Report back the lines in this listing that carry the string "from".
═══ Excerpted records ═══
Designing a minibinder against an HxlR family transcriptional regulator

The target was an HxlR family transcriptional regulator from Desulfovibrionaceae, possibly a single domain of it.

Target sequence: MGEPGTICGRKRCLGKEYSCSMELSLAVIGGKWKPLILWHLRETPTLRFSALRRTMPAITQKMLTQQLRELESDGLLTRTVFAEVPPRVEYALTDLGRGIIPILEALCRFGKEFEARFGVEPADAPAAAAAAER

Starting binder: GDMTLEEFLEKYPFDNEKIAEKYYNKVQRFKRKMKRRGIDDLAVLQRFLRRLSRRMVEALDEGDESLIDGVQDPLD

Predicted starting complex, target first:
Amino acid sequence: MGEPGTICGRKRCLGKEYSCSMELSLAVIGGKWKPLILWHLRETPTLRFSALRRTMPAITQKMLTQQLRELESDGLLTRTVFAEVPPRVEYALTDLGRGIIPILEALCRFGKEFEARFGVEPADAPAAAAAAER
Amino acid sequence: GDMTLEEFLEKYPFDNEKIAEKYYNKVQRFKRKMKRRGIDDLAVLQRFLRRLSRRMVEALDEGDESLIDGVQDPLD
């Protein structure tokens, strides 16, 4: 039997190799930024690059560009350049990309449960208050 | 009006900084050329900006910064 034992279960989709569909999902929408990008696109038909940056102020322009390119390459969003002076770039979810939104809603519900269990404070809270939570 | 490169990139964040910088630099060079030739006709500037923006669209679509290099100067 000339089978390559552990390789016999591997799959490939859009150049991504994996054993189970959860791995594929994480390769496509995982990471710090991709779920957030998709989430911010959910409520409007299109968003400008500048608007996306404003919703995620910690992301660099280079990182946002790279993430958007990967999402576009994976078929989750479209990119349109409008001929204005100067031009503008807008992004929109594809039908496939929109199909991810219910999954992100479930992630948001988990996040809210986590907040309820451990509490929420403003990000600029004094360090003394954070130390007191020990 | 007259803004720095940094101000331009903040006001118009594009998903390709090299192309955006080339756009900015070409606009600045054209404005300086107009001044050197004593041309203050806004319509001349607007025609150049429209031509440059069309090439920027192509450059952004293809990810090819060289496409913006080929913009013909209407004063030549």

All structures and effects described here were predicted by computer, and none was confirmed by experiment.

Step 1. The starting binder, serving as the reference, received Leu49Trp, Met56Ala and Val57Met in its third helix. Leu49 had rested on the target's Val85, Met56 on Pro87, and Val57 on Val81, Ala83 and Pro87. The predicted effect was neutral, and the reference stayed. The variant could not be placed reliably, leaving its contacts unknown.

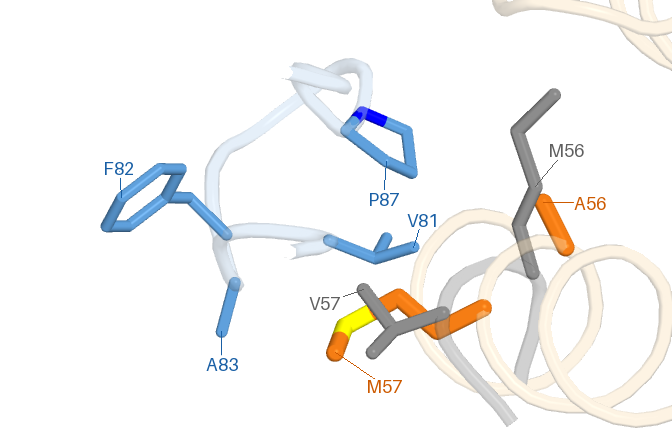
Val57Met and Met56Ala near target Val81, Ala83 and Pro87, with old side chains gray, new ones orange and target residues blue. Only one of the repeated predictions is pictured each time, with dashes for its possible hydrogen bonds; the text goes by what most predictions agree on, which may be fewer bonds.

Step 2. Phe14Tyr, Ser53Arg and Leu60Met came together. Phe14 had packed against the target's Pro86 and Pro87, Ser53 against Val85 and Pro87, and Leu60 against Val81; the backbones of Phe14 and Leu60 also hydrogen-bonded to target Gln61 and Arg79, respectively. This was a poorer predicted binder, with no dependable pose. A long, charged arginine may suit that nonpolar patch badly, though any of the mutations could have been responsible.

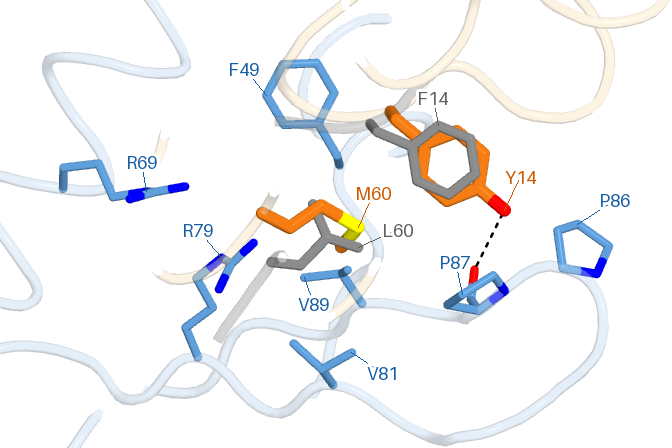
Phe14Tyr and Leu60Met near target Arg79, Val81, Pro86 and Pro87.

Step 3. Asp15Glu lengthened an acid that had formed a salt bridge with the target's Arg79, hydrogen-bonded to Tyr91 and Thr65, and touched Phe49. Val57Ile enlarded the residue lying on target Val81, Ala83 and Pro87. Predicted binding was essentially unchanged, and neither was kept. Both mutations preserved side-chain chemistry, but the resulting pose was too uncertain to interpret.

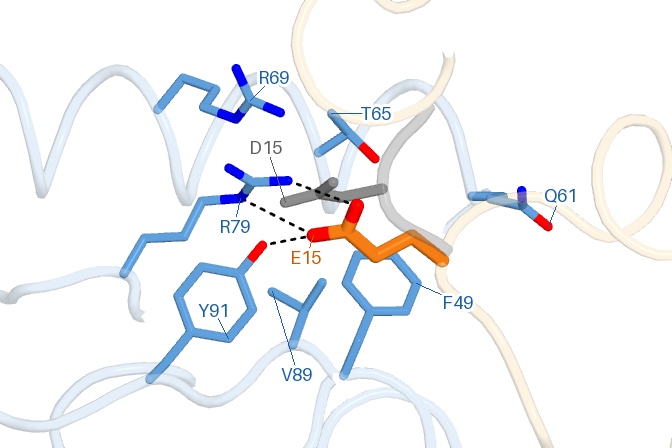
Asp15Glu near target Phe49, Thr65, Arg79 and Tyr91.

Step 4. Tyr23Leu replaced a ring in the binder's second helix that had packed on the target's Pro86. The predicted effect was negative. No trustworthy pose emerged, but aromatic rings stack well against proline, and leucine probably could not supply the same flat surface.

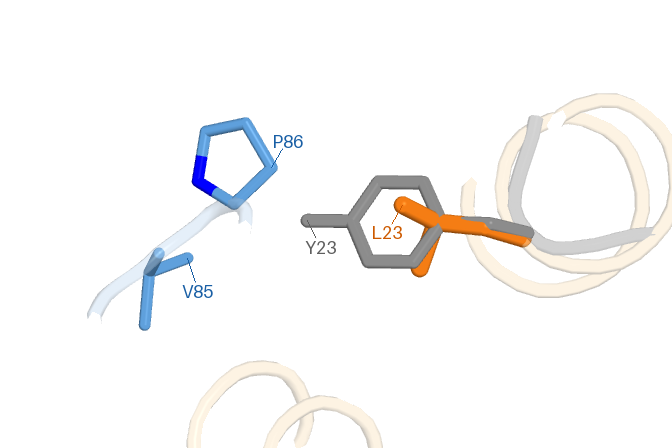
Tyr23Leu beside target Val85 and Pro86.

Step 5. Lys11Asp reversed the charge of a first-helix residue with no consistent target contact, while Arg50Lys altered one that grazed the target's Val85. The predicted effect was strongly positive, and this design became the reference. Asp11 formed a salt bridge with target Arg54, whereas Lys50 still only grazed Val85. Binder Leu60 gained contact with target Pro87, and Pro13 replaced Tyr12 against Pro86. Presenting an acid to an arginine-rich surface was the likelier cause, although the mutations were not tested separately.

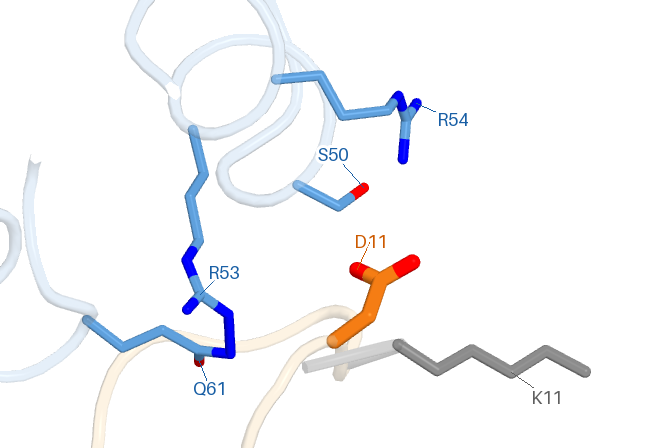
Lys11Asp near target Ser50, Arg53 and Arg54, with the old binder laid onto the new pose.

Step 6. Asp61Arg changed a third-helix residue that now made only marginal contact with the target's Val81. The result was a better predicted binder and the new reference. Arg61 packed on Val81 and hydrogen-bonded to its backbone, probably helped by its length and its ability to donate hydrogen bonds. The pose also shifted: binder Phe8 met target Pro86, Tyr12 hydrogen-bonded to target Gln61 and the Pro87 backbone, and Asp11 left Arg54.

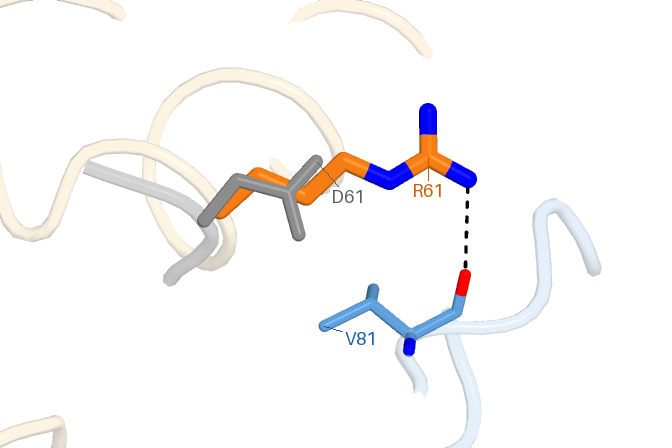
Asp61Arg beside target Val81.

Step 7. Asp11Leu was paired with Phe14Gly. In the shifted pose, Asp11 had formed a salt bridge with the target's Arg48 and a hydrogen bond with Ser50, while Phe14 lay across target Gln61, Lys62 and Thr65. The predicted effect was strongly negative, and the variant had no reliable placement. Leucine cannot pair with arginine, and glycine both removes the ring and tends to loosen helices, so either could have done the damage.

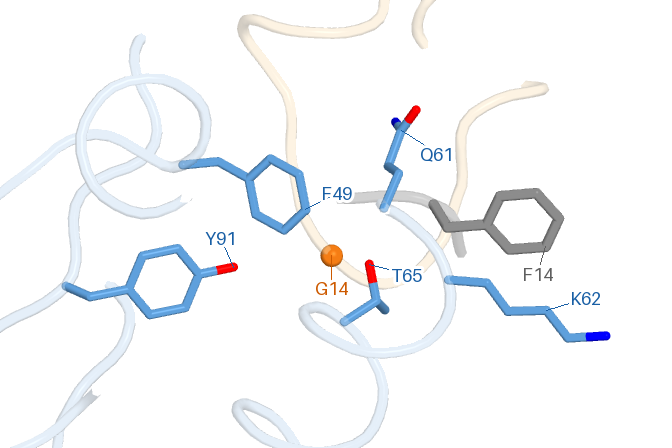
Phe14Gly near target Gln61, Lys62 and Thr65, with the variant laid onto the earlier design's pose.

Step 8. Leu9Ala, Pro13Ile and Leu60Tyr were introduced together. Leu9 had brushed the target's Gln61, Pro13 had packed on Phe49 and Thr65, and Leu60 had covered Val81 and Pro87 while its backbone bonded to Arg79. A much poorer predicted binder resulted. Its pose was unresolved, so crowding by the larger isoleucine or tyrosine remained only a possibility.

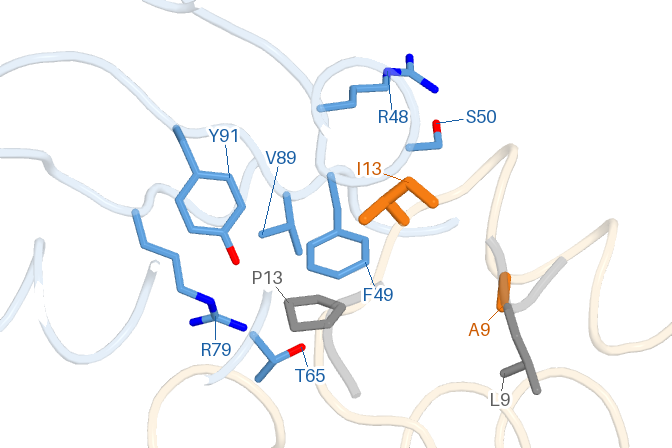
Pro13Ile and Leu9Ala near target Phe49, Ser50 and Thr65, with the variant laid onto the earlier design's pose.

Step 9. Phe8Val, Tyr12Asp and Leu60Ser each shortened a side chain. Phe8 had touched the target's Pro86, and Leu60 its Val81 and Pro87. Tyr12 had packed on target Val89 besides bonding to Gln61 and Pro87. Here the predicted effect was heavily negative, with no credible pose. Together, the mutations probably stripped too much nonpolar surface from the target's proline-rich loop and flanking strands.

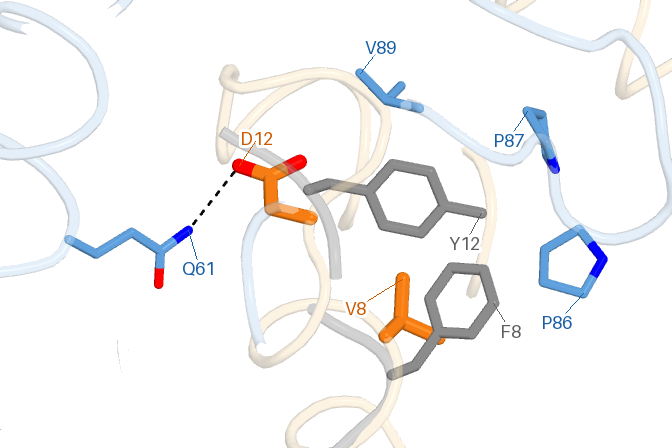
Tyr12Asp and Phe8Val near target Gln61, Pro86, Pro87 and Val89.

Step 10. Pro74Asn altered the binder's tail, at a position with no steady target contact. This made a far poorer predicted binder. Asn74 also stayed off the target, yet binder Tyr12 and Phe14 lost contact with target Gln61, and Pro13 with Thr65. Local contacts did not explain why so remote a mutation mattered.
═══
═══ Excerpted records ═══
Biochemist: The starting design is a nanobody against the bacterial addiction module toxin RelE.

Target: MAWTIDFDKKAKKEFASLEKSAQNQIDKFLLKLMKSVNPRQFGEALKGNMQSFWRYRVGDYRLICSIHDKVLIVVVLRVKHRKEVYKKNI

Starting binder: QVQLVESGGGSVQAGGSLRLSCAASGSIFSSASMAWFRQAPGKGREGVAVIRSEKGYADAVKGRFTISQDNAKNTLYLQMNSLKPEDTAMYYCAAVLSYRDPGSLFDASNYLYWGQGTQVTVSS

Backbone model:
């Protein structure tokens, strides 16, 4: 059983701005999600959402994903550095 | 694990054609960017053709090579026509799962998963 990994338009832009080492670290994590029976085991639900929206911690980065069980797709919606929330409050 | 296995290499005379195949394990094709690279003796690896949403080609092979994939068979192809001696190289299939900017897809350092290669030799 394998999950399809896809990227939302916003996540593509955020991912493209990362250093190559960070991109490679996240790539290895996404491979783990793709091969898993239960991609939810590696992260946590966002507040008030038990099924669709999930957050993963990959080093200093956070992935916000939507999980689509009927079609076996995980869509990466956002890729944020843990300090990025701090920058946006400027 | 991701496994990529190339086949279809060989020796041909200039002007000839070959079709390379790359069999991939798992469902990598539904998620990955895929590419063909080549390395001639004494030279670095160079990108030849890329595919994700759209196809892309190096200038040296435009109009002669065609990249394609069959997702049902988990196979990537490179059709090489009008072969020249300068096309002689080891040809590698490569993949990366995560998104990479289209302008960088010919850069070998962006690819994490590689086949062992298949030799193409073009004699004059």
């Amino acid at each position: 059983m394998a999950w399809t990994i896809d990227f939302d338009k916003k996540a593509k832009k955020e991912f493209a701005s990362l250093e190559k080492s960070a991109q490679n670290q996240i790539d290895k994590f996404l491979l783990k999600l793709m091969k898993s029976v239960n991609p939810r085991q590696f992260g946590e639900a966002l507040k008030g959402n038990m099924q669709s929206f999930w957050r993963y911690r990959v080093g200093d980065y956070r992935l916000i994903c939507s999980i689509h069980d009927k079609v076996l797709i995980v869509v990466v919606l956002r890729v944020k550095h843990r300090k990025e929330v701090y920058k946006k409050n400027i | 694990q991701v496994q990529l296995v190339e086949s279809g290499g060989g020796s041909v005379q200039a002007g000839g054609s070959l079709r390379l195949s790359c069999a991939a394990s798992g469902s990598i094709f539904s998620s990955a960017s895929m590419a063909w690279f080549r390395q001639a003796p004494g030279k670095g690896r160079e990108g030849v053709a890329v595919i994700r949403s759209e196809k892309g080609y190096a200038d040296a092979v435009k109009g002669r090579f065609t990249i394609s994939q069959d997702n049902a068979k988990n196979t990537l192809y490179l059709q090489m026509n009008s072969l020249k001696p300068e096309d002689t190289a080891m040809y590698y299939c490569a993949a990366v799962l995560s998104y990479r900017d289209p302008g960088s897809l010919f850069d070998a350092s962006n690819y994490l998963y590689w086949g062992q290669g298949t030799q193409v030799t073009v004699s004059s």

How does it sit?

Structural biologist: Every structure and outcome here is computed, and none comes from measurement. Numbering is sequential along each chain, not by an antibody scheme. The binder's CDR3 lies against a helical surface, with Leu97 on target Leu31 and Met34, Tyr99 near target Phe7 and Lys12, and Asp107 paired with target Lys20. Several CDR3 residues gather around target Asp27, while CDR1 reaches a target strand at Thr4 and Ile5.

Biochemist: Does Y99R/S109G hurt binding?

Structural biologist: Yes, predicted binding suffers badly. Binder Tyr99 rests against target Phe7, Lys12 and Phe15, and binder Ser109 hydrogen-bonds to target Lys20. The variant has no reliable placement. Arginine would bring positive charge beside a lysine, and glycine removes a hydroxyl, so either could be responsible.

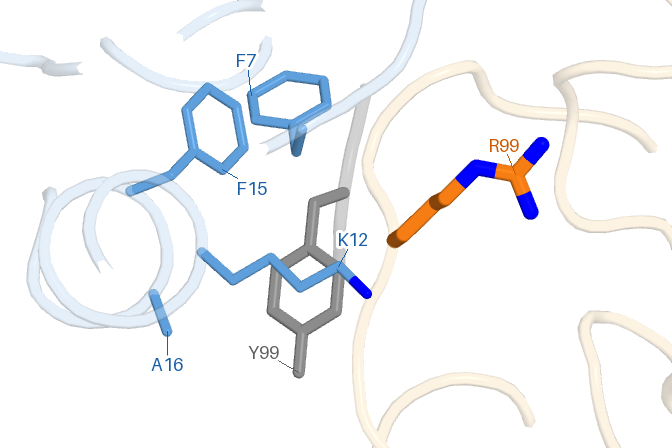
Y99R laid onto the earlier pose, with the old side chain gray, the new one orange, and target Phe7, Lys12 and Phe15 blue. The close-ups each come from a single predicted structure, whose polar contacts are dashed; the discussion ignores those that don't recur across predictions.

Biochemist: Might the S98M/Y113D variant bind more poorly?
═══
__Exercise solution__.
The target was an HxlR family transcriptional regulator from Desulfovibrionaceae, possibly a single domain of it.
Step 9. Phe8Val, Tyr12Asp and Leu60Ser each shortened a side chain. Phe8 had touched the target's Pro86, and Leu60 its Val81 and Pro87. Tyr12 had packed on target Val89 besides bonding to Gln61 and Pro87. Here the predicted effect was heavily negative, with no credible pose. Together, the mutations probably stripped too much nonpolar surface from the target's proline-rich loop and flanking strands.
Structural biologist: Every structure and outcome here is computed, and none comes from measurement. Numbering is sequential along each chain, not by an antibody scheme. The binder's CDR3 lies against a helical surface, with Leu97 on target Leu31 and Met34, Tyr99 near target Phe7 and Lys12, and Asp107 paired with target Lys20. Several CDR3 residues gather around target Asp27, while CDR1 reaches a target strand at Thr4 and Ile5.
Y99R laid onto the earlier pose, with the old side chain gray, the new one orange, and target Phe7, Lys12 and Phe15 blue. The close-ups each come from a single predicted structure, whose polar contacts are dashed; the discussion ignores those that don't recur across predictions.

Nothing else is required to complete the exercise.